The Data Land Grab in Plain Sight

AI services often reserve the right to train on your inputs unless you pay a premium for “zero retention.” Typically, if you don’t pay, you are the product (in this case, the code). Free tiers are honey pots by design, and even the Pro ones are questionable. Remember when “we’ll never sell your data” turned into billion-dollar GDPR fines? Sometimes it just pays off. We are in the era of intense market competition, driven by corporate greed, where morality is sidelined.

Code Leak Epidemic

Privacy Path: Cutting Through the Hype

If an AI service offers multiple Pro tiers, pay attention: only the highest one provides the desired privacy. Can you be entirely sure then? It’s up to you, but I doubt. It’s not that hard to get a sense of a service or AI model provider's past, or even to gather evidence from it. Is their communication transparent, honest, are they privacy-oriented? Is data the core of their business? Let’s be realistic, then.

For commercial services, I trust and like JetBrains (I use WebStorm, btw). AI code editor Supermaven looked solid too, and they’re joining Cursor now, where I trust the highest Enterprise licence with Privacy Mode enabled organization-wide.

Running your own solution, or self-hosting an open-source one, is the only 100% way. Today, the response quality won’t match the closed-source SaaS, but it’s up to you what you are willing to trade. OpenCode and Forge code are pretty solid options for more complex agents. LM Studio is the best for conversational UI, model management, and local server. Last year, I even sniffed its network traffic locally just to be sure.

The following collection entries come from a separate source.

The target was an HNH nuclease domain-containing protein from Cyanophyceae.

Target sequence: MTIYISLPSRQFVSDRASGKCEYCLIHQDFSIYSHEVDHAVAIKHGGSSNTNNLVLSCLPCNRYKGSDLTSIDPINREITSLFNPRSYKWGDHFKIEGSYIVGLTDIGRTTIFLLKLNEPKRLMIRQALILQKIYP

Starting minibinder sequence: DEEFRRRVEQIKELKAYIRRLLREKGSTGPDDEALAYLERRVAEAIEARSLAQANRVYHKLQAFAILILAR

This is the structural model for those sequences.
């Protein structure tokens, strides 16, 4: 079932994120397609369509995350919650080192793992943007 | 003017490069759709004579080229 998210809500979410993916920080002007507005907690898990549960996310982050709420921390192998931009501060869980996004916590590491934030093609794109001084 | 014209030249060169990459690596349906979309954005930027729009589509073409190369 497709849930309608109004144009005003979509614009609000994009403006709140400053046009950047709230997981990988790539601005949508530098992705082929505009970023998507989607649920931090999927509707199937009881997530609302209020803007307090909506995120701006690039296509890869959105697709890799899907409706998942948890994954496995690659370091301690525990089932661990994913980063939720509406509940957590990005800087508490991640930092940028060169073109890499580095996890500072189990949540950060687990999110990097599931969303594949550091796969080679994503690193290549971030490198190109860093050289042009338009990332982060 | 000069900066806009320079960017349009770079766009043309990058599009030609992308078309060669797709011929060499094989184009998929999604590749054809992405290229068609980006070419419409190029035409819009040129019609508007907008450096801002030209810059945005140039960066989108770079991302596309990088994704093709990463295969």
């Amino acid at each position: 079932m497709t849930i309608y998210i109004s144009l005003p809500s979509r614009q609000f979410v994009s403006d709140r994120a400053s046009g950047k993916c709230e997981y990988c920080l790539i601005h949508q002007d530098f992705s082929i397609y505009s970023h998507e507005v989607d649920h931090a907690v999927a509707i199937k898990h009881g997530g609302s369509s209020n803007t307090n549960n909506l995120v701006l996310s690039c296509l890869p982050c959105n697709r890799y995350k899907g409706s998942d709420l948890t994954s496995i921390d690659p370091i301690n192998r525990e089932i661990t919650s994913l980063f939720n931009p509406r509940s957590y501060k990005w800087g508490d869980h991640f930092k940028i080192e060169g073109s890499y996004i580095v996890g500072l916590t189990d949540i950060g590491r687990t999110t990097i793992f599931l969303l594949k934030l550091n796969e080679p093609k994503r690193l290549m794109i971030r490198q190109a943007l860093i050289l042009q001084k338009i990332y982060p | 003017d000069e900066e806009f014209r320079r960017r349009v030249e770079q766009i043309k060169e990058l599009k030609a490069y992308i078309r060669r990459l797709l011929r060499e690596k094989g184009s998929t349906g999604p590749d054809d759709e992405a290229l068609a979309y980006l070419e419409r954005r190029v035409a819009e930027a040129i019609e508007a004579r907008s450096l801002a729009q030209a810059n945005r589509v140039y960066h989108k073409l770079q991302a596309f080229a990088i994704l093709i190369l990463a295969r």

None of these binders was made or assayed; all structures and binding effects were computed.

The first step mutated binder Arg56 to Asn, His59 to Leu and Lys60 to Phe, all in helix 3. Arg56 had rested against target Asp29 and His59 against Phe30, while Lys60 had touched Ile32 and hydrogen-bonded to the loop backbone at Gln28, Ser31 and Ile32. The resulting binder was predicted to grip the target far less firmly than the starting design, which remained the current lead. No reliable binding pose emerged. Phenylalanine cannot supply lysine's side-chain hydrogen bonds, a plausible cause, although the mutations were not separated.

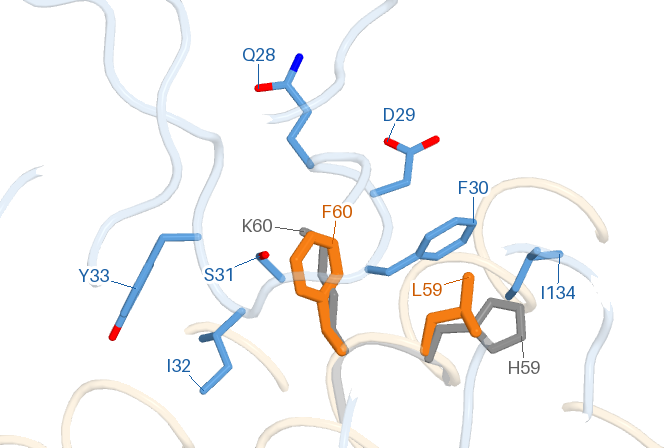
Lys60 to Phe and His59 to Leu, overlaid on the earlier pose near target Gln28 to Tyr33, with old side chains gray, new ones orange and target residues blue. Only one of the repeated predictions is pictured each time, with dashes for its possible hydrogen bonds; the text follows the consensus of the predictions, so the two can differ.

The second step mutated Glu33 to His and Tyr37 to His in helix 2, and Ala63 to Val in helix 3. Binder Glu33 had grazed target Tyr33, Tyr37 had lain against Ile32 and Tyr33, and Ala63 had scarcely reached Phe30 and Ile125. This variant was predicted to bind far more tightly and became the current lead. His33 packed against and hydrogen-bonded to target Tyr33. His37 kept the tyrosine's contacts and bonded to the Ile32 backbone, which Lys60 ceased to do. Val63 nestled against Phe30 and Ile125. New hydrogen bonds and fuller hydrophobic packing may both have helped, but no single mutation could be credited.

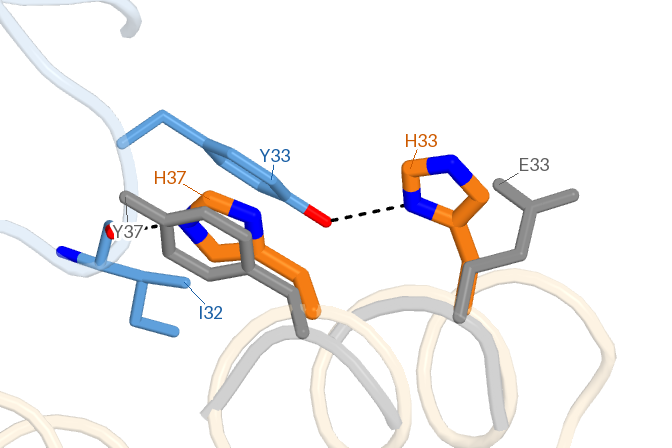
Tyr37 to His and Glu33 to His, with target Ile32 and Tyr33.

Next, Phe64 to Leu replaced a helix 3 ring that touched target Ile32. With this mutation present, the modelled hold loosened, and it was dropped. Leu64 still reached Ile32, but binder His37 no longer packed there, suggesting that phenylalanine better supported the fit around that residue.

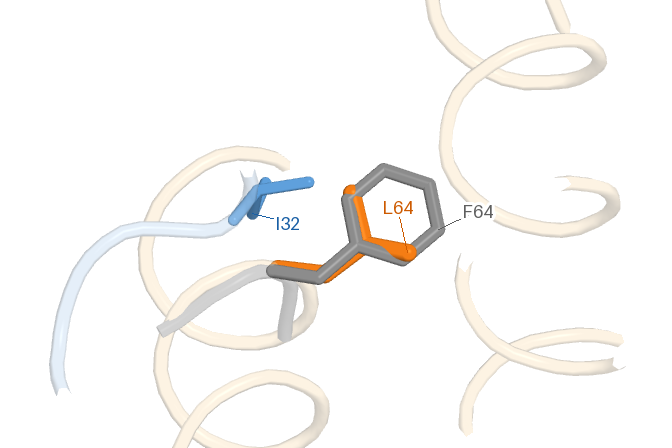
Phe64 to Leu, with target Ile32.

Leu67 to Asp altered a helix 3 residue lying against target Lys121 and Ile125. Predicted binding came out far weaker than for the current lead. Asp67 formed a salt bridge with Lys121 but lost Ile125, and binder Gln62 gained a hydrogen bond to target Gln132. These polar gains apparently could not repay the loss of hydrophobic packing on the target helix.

The Policies Are Coming - Eventually

Some organizations are waking up. New contract clauses are appearing:

  • “Vendor agrees not to ingest client code into any trainable model.”
  • “All AI tools must use zero-data-retention mode.”
  • Enterprise plans with guarantees (at 10× the price)

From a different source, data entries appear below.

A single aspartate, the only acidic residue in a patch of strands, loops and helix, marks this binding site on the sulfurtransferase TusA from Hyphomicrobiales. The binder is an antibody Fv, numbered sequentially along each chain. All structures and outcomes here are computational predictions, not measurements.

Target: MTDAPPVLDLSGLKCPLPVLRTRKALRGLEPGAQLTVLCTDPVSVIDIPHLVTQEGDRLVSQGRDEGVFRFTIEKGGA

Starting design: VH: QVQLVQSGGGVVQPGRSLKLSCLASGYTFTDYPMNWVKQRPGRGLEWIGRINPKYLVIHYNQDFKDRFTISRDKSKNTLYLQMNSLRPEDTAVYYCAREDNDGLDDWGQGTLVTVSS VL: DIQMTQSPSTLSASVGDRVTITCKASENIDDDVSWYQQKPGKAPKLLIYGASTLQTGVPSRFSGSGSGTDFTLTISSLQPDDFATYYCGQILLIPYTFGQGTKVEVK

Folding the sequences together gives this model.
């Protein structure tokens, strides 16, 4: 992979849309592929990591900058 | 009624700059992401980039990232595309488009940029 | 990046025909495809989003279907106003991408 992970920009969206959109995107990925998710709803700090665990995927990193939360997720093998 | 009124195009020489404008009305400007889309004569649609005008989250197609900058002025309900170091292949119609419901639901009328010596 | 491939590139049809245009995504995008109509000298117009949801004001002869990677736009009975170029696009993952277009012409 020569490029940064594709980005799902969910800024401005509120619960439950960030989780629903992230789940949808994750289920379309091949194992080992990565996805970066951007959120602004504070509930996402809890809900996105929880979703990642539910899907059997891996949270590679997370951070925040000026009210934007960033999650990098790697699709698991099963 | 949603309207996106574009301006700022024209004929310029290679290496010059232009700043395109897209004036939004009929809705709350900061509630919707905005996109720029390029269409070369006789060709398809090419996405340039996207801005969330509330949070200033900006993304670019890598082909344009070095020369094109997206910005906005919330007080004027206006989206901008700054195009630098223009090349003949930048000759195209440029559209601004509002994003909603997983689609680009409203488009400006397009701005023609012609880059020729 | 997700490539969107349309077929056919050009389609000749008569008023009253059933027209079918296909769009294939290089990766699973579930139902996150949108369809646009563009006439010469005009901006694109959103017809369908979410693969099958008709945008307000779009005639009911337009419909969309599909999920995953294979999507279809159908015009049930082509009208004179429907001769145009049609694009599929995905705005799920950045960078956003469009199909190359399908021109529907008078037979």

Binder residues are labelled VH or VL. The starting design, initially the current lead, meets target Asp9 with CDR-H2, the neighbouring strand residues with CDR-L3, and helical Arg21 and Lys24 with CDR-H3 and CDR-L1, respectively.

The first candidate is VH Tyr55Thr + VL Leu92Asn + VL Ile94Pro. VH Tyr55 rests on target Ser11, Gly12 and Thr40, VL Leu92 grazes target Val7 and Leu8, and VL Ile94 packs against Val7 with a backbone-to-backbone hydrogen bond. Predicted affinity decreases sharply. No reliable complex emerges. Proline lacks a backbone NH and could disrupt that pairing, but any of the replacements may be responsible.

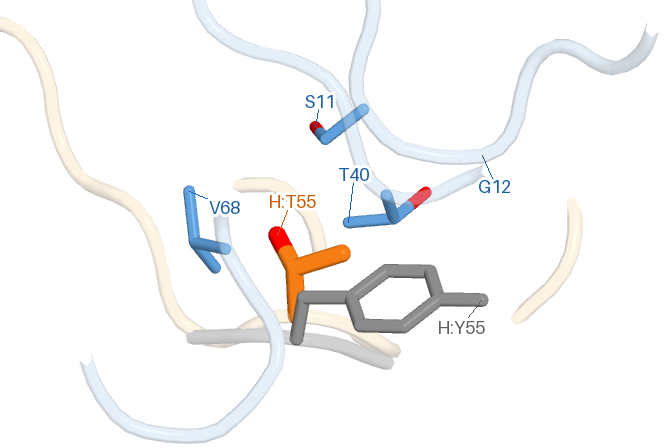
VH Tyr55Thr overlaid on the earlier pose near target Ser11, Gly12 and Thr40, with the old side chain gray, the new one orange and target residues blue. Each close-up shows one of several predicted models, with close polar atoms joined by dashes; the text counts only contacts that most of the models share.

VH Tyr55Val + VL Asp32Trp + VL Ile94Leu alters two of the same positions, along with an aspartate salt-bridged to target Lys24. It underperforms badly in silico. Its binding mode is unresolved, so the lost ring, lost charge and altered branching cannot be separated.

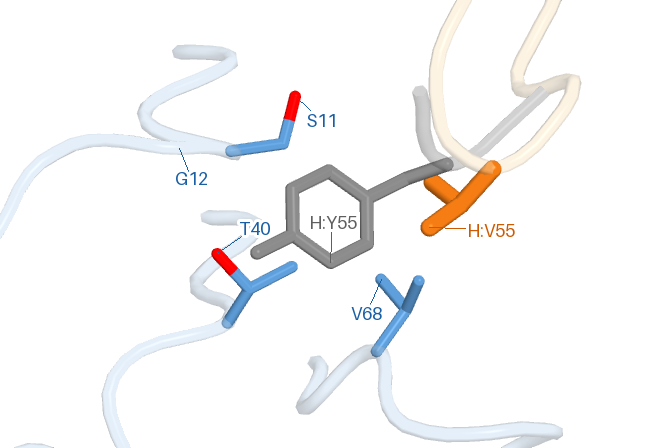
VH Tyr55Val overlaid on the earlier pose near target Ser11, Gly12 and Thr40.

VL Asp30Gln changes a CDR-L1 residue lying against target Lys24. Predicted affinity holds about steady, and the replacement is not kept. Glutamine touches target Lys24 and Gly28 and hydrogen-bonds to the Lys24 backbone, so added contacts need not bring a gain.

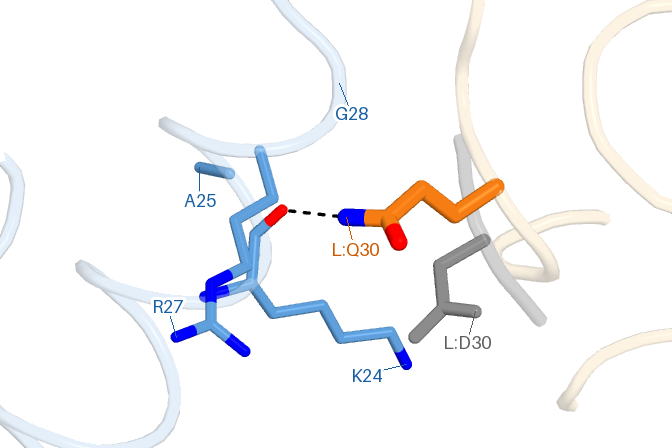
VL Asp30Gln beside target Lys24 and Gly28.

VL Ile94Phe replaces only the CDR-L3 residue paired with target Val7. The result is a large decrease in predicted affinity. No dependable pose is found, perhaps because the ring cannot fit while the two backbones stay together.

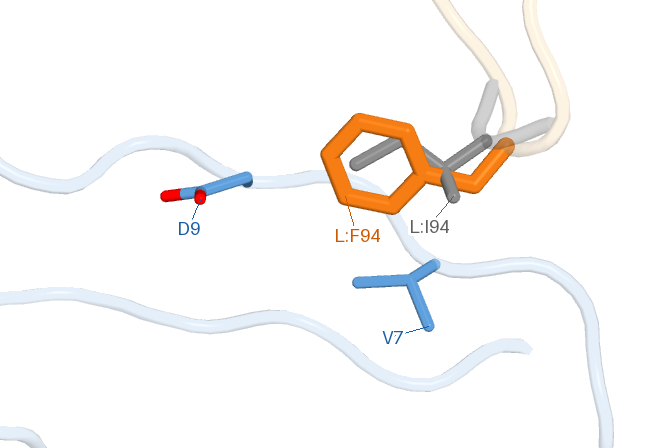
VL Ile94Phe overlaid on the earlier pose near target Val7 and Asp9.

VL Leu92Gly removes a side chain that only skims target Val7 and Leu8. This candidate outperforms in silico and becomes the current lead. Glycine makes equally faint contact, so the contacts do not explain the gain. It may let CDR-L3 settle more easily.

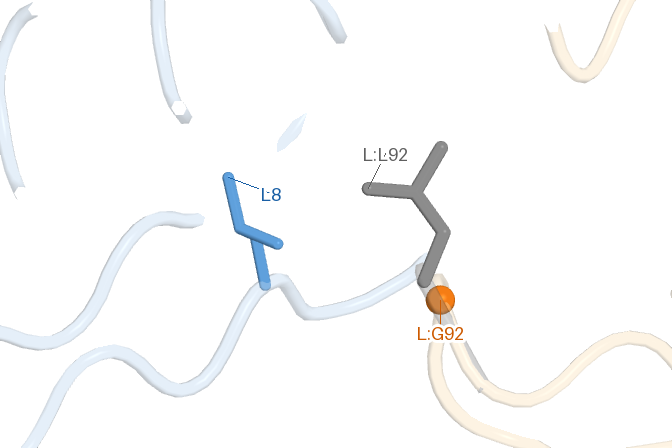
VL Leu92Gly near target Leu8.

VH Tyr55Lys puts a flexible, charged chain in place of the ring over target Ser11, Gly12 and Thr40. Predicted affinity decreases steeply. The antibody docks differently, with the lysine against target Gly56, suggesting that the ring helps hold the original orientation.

Most companies, however, are still in the “move fast and pretend it’s fine” stage.

What Actually Responsible Looks Like (If Anyone Still Cares)

  1. Audit and map what your team’s actually putting into these tools and what tools are in use.
  2. Default-deny external AI assistants where feasible. In the age of home offices and personal laptops, total enforcement is a fantasy, but you can still educate, monitor, and make the safe option the path of least resistance.
  3. Pay for enterprise tiers with absolute zero-retention guarantees when you need cloud AI, set up a company-wide standard, and assign seats in your enterprise-licensed account to employees so they don’t need to find their own (less secure) ways.
  4. Use local setup for the sensitive stuff; models are good enough and not that hard to set up nowadays.
  5. Accept that “10× productivity” comes with a hidden 100× risk multiplier.

The Soul of the Craft

Code is distilled experience, hard-won domain knowledge, and competitive advantage. We used to guard it like family.

Now we feed it to trillion-dollar language models because autocomplete feels nice.

It’s progress, all right. Just not the kind any of us should be proud of.

The tools aren’t evil. Our collective amnesia is.

And once your code is baked into the next model release, there’s no git revert in the real world.